Soudain, la porte s'ouvrit dans un claquement devant Hadvar qui sursauta, tandis que les caisses s'écroulèrent à côté de lui.
Un homme rondelet d'une cinquantaine d'années, et de petite taille se tenait devant lui le visage couvert de suie. Il leva la tête vers Hadvar dévoilant ses yeux marrons géants, projetés et magnifiés par ses lunettes.
— Oui ?
— Bonjour, je suis Hadvar, j'habite à Bourg-d'Argent, le village voisin. Vous souvenez-vous de moi ?
— Non !
Hadvar était abasourdi. Ce n'était pourtant pas la première fois qu'il venait.
— C'est tout ?
— Je suis déjà venu me procurer chez vous de la poudre noire, j'espérais que vous pourriez m'en vendre de nouveau.

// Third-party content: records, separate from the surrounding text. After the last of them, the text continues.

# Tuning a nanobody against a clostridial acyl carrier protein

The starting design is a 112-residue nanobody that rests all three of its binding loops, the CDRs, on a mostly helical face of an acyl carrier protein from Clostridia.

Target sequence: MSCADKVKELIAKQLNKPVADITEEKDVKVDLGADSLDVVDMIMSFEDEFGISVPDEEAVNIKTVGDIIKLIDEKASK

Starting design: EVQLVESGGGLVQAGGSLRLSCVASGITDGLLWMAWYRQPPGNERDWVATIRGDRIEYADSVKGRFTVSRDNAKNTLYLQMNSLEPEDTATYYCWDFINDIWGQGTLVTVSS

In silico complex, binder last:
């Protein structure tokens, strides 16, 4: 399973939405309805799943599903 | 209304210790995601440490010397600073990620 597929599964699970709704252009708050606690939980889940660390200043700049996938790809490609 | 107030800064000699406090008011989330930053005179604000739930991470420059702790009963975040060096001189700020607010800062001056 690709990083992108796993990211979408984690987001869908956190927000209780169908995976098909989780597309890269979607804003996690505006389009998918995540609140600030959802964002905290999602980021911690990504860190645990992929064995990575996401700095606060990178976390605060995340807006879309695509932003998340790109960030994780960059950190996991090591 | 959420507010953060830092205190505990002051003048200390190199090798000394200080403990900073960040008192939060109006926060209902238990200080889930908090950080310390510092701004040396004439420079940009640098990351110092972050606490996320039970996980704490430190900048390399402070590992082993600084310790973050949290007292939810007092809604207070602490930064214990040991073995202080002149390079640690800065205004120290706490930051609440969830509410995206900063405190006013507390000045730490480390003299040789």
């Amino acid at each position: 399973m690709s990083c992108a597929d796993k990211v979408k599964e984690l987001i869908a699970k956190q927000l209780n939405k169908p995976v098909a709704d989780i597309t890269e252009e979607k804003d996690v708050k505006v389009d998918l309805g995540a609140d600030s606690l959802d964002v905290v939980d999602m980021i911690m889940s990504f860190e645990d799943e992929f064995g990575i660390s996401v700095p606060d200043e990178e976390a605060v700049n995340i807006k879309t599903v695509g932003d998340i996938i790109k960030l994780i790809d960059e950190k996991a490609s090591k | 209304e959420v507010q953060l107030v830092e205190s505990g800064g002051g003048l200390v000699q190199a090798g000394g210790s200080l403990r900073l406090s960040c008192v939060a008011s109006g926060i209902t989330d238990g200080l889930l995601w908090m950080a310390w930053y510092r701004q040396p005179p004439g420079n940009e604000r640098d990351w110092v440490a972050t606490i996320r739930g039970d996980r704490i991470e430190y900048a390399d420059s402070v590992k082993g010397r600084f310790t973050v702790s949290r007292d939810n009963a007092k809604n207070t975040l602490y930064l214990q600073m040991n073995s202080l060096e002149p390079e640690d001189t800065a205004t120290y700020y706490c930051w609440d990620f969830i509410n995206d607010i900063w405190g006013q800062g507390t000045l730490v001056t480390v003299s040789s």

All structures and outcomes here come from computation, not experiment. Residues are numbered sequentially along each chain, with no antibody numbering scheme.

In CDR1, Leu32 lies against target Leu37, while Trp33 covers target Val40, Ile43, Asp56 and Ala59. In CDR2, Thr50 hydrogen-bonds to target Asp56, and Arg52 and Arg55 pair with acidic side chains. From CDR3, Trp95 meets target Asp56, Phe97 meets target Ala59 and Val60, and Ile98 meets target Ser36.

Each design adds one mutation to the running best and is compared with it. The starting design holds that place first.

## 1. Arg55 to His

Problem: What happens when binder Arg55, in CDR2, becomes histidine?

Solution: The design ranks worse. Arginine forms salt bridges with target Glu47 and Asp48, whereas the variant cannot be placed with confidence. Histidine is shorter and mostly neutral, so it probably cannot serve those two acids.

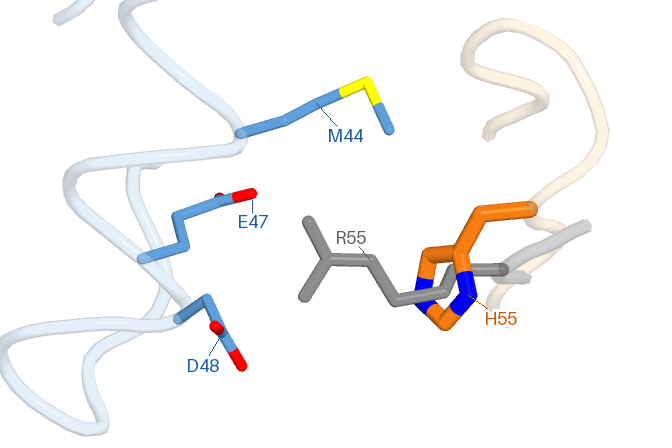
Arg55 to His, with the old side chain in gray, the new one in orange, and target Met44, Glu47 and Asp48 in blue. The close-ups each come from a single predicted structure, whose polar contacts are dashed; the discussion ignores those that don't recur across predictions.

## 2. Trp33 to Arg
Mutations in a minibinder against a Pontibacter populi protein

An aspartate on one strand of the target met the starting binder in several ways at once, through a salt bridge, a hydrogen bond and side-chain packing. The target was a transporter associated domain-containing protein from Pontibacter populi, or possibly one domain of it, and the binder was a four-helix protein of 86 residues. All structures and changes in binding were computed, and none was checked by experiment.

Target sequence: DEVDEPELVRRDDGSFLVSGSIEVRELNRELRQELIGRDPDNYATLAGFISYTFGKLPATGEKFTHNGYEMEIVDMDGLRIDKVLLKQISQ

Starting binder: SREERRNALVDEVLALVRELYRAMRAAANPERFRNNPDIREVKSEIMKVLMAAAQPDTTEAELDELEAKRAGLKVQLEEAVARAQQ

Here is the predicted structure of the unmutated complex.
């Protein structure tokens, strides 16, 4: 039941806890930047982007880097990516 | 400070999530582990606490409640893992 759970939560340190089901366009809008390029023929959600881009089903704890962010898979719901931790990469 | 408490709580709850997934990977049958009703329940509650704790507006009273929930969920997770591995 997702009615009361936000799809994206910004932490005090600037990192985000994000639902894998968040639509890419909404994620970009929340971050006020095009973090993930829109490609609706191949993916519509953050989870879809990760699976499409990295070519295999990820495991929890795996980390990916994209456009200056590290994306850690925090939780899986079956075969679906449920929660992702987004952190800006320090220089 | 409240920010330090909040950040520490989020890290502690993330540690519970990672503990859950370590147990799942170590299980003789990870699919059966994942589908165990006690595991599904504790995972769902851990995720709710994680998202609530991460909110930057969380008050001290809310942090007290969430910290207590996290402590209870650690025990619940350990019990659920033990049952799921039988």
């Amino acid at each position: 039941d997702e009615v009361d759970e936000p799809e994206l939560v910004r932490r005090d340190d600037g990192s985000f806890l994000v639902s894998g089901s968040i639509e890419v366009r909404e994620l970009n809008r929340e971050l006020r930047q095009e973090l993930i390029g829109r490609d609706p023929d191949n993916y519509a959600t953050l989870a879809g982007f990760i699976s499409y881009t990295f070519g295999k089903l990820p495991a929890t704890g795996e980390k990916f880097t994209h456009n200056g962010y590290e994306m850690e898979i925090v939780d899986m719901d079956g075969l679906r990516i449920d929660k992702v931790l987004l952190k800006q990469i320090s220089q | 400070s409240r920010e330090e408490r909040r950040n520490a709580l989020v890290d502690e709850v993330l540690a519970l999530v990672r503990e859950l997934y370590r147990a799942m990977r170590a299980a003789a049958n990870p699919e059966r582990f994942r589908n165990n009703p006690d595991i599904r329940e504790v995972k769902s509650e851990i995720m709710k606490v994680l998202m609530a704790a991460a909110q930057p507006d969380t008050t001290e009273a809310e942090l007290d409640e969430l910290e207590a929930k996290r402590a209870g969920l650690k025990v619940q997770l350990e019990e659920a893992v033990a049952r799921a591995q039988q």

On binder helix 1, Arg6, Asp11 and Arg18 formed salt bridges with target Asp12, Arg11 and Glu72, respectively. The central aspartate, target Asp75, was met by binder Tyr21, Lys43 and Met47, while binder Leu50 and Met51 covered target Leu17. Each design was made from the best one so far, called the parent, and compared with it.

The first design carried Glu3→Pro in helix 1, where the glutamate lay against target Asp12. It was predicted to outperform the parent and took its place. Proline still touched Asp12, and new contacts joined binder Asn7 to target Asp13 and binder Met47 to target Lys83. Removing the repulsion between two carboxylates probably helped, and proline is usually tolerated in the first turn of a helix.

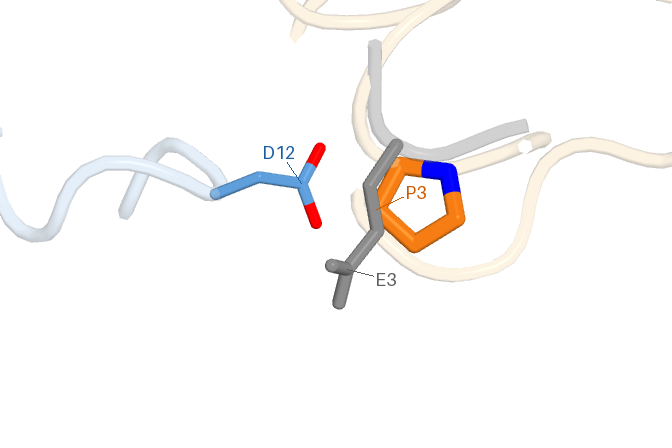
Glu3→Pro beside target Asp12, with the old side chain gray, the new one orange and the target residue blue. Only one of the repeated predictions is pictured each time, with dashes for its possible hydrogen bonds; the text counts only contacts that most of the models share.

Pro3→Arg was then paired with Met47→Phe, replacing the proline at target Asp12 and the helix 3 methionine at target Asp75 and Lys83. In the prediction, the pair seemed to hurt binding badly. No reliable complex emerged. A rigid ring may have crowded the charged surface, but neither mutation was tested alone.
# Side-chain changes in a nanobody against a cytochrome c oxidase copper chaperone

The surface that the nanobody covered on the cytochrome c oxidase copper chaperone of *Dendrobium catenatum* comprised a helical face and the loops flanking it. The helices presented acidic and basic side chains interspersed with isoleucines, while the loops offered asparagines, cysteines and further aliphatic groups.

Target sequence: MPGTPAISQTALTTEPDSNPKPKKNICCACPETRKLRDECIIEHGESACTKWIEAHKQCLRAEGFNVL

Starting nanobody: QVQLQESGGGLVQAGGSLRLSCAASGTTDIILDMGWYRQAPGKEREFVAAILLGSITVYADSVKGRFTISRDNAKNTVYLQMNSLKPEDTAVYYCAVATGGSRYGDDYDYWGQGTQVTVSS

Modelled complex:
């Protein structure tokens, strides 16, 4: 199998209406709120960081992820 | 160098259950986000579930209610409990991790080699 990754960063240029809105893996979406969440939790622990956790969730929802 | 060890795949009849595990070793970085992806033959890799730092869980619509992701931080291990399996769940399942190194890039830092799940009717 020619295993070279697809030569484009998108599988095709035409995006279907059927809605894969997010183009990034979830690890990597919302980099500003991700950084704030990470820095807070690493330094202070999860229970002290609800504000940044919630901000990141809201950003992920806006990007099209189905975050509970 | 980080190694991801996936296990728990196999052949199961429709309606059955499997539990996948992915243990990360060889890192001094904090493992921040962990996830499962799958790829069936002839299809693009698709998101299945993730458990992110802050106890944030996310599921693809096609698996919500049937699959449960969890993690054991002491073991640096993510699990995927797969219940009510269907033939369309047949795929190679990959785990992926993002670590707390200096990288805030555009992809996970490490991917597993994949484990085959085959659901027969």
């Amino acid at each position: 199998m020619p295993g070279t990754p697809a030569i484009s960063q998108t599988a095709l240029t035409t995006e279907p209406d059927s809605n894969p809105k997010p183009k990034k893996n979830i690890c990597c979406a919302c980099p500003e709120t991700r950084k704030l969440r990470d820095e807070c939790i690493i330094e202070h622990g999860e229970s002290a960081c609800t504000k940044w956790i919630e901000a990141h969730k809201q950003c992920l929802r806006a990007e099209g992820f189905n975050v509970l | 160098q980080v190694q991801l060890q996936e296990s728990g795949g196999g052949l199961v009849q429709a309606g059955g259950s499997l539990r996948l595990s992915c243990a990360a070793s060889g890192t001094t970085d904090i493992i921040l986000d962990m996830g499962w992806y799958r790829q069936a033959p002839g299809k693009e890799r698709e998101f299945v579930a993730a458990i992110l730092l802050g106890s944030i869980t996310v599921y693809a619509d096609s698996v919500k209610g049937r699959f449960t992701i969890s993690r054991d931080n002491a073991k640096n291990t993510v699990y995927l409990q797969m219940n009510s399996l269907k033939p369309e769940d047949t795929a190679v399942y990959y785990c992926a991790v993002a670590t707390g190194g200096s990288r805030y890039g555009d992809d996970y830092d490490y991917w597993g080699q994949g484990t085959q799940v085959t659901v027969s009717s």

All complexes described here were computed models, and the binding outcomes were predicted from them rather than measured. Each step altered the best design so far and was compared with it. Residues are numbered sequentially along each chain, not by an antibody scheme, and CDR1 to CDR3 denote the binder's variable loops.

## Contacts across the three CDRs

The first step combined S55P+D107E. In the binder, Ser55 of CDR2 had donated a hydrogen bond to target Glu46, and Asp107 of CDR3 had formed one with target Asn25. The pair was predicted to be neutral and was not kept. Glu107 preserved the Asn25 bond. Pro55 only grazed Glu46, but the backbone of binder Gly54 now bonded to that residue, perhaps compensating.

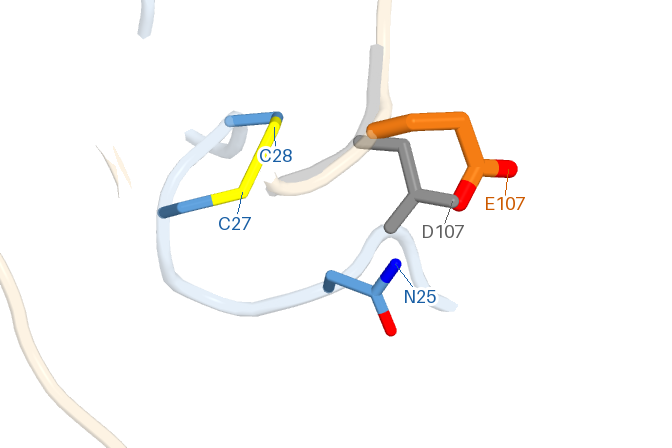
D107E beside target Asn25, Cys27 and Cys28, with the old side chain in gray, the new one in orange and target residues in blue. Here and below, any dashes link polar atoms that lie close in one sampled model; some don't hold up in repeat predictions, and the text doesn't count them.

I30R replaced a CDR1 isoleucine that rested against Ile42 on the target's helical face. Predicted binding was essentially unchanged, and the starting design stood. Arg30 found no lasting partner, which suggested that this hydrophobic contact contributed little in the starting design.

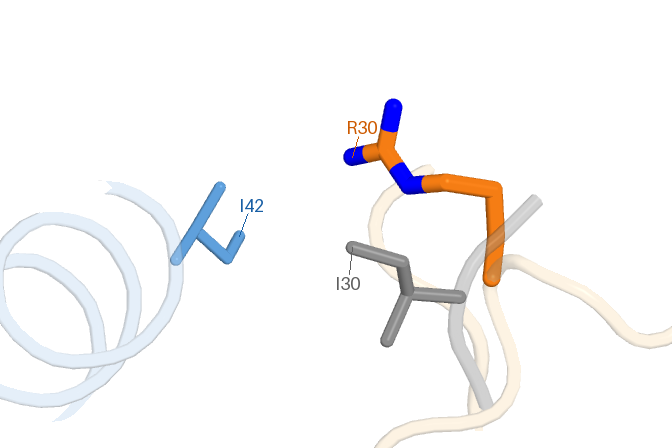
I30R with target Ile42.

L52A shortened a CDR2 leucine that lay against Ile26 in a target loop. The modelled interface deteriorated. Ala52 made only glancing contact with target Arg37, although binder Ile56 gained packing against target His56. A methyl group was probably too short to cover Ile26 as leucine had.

— Ah ! Oui, oui, entrez, s'il vous plaît ! Entrez ! dit-il avec enthousiasme.
Il fit des gestes vifs l'invitant à le suivre, puis il courut dans l'arrière boutique.
Il y avait une multitude d'étagères et d'armoires, toutes sortes de bocaux de différentes tailles étaient entreposés, ainsi que des fusées d'artifices rangées par couleur. Quelques planches en bois recouvertes de moisissure se trouvaient dans un coin de la pièce, là où le toit avait été détruit.
— Ranges-moi ce bazar Dux, et plus vite que ça ! Nous avons un client !
Hadvar pénétra à l'intérieur. Un golem de bronze nettoyait le plancher d'une pile de bois et de fragments de verres.
L'être artificiel était grand et massif. Seul un de ses yeux luisait d'une lueur argenté. Il se tourna pour saluer Hadvar et lui fit un signe, bousculant l'établi à côté de lui ainsi qu'une étagère qui s'écroula. Cela provoqua un tel boucan que la voix de son propriétaire retentit.
— Dux ! cria-t-il. Qu'est-ce que tu fous encore, hein ?
L'artificier revint de l'arrière boutique avec un petit baril sous le bras. Il constata le désordre créée par son golem et lui jeta un regard noir. Aussitôt, Dux remit en place les objets tombés sur le plancher.
Moji balaya du bras les rouleaux de parchemin de la table pour faire de la place, et avec précaution, il déposa le baril.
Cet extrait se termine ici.